By 2017, Uber investors decided it was time for a change. They accused Kalanick of drawing the company into a string of needless scandals: an ill-advised acquisition that led to a megawatt lawsuit from search giant Alphabet Inc., a pervasive office culture of sexism and misconduct, the mishandling of a medical report for an Indian customer who was raped by an Uber driver and a verbal confrontation between Kalanick and a driver that was caught on tape. As a group of major investors moved to push Kalanick out, Camp demurred.
Once Kalanick was dethroned, Camp seemed to find his resolve and began to distance himself from his co-founder. Kalanick quickly came to regret his decision to step down and canvassed shareholders to see if he had their support—and votes—to reinstate him. Camp wrote an email to employees dismissing the effort: “Travis is not returning as CEO.”
Camp further solidified Kalanick’s estrangement from the company by supporting the elimination of multi-class stock, which gave outsize power to founders and early investors. The move reduced Camp’s own sway over Uber in the process. Camp also agreed to cede his chairmanship to an outsider unaffiliated with either founder. Asked about Kalanick’s tenure, Camp says: “I think he was amazing at the first five years.”
Current leaders express little reverence for the company’s past. For the IPO prospectus, Khosrowshahi penned a “CEO letter,” a twist on a Silicon Valley tradition typically reserved for company founders. Camp and Kalanick were given short biographies in the filing for their roles on the board. Neither is expected to receive an invitation to ring the ceremonial opening bell at the New York Stock Exchange on Friday.
Camp says he plan to celebrate the stock debut from the sidelines in New York. “I don’t care if I’m one of the people ringing the bell. I never even asked to,” he wrote in an email. “The early team and drivers deserve the recognition here. They made Uber what it is today.”

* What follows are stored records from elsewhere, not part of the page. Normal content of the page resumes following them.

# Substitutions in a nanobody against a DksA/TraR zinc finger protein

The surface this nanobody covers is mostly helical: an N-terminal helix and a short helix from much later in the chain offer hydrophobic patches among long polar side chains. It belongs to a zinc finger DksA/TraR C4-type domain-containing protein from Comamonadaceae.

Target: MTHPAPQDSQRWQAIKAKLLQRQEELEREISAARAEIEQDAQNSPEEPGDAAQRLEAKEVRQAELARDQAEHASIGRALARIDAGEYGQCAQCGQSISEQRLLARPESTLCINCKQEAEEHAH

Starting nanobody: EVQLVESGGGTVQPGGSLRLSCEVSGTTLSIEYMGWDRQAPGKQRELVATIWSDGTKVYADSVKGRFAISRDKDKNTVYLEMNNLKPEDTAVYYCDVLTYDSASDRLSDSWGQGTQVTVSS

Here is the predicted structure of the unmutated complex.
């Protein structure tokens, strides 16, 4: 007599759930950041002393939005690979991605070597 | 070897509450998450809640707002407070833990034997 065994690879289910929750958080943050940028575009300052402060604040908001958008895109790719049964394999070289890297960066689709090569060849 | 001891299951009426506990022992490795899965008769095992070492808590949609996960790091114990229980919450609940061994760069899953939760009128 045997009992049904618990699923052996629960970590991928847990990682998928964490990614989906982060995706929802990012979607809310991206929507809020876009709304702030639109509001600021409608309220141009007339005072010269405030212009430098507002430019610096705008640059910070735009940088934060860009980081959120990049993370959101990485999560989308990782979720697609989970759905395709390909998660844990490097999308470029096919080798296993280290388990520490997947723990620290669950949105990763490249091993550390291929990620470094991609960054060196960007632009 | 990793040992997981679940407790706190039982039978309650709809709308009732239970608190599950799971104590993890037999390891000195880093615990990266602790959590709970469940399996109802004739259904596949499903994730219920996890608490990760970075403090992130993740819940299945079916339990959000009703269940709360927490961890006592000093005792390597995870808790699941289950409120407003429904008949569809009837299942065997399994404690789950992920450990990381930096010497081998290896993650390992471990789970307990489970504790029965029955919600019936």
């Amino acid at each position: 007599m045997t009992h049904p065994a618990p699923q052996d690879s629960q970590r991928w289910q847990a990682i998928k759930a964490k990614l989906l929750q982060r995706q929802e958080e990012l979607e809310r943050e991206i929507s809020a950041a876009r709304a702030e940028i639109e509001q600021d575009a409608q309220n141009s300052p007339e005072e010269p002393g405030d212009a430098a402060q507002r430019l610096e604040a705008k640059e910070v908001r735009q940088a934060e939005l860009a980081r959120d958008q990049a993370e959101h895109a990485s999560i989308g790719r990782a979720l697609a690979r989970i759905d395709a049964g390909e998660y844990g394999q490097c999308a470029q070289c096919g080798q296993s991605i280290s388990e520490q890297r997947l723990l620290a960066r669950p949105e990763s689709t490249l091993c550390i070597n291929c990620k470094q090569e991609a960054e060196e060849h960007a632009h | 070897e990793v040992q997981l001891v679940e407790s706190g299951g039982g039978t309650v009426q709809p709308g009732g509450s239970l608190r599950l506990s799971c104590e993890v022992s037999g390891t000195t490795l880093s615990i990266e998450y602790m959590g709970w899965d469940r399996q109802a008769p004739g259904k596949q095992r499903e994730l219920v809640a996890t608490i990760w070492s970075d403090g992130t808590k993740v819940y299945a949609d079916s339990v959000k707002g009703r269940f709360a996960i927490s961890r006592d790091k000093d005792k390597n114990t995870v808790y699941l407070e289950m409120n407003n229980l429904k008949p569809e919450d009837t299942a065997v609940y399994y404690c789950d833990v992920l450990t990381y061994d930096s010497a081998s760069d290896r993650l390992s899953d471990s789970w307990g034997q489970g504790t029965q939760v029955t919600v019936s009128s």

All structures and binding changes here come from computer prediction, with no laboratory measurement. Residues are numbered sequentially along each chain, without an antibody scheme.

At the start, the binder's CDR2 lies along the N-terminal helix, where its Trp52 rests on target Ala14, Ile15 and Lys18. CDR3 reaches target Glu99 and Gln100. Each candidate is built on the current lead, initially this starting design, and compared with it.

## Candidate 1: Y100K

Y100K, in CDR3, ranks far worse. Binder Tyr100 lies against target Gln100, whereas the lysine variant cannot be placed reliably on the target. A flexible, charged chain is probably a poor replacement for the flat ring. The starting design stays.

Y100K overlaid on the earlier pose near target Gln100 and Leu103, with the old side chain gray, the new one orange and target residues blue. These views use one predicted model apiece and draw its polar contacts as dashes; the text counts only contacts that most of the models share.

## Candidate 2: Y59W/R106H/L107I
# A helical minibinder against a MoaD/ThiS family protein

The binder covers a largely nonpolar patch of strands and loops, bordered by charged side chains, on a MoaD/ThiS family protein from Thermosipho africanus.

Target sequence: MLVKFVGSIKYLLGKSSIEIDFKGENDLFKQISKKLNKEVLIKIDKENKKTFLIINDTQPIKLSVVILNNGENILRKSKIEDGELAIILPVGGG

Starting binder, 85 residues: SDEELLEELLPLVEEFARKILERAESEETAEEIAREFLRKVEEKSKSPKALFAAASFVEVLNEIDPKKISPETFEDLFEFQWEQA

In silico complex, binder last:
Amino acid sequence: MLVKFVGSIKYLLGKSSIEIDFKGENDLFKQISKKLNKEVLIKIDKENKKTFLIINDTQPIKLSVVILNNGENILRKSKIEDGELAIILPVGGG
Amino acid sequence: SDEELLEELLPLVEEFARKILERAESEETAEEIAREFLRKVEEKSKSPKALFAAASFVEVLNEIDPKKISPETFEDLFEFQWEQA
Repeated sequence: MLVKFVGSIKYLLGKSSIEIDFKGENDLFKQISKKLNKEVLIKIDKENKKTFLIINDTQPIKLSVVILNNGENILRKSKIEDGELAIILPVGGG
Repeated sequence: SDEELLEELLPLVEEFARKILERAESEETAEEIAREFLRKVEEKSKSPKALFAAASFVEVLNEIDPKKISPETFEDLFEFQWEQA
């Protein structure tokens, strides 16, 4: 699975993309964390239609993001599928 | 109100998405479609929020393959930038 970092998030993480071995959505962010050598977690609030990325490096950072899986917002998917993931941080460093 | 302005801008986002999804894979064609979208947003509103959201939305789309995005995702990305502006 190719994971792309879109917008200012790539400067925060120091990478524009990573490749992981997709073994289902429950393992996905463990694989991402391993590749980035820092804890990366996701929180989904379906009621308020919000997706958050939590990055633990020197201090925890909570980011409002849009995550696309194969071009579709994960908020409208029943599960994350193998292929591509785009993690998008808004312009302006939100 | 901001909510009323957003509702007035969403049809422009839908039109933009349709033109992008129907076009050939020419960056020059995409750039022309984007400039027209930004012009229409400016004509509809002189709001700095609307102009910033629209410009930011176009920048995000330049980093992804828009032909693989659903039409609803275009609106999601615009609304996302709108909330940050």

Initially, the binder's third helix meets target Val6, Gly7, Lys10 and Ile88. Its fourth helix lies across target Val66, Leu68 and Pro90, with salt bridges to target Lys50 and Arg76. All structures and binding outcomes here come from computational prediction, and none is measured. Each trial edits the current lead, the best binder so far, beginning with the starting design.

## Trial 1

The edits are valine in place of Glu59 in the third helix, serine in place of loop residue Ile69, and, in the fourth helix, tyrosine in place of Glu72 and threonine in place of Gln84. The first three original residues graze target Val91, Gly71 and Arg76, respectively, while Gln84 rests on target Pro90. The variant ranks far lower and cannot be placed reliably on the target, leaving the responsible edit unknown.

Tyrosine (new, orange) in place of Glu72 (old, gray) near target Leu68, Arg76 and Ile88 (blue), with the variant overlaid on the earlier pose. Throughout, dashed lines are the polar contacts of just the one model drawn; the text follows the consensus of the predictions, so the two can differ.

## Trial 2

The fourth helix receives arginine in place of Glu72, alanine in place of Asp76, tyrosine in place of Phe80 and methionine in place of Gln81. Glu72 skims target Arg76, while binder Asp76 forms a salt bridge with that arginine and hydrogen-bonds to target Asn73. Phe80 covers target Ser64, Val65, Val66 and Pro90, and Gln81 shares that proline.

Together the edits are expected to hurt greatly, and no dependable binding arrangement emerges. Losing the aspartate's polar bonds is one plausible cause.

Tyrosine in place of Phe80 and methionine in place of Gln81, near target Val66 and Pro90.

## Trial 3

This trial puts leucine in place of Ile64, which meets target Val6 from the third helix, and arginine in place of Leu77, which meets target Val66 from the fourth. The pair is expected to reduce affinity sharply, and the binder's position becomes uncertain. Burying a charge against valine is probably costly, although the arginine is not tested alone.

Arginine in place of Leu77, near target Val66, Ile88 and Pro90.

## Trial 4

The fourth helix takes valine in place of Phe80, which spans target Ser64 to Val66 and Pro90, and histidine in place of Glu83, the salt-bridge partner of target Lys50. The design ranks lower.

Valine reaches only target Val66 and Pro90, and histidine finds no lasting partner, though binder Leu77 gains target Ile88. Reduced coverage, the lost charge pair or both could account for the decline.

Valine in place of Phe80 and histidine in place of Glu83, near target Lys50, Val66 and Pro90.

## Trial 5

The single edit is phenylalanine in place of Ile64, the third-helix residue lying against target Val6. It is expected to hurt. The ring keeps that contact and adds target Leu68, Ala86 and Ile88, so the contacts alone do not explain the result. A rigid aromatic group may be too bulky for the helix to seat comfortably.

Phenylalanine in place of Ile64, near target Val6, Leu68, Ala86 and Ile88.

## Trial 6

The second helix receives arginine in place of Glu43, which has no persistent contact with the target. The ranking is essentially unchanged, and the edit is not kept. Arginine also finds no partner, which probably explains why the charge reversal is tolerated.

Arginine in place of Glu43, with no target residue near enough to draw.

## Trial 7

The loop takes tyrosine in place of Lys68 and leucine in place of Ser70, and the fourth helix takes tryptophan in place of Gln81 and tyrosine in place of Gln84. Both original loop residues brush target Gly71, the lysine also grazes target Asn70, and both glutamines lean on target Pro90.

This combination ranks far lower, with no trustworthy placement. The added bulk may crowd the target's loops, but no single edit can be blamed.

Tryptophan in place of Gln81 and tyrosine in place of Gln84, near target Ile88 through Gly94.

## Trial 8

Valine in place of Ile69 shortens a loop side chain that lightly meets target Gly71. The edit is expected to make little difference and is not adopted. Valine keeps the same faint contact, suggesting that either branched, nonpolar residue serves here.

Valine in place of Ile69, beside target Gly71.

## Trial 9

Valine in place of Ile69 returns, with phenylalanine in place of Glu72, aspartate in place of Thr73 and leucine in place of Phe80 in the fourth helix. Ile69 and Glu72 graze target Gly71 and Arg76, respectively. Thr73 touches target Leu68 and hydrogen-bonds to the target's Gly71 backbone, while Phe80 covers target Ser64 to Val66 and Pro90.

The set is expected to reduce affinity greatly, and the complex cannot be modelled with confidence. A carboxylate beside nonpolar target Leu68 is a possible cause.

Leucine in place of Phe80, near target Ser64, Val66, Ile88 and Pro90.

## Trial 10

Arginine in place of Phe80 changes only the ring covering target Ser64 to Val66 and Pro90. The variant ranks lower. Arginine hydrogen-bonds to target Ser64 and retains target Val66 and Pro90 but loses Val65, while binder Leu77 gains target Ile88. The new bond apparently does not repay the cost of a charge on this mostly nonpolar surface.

Khosrowshahi is determined to convince investors that Uber is a different company today—a diversified business that’s ethically run and capable of someday turning a profit. In Camp’s view, Uber hasn’t changed all that much: “You can get in, put your phone away or check email. In the end, you get out. You basically get to where you want to go with low stress in a time-efficient way. That has not really changed, and that is still our bread and butter.”
For all his foresight, Camp did miscalculate one aspect of the business. Over the past three years, Uber has totaled operating losses of more than $10 billion. In his original presentation to investors in 2008, Camp described Uber as “profitable by design.”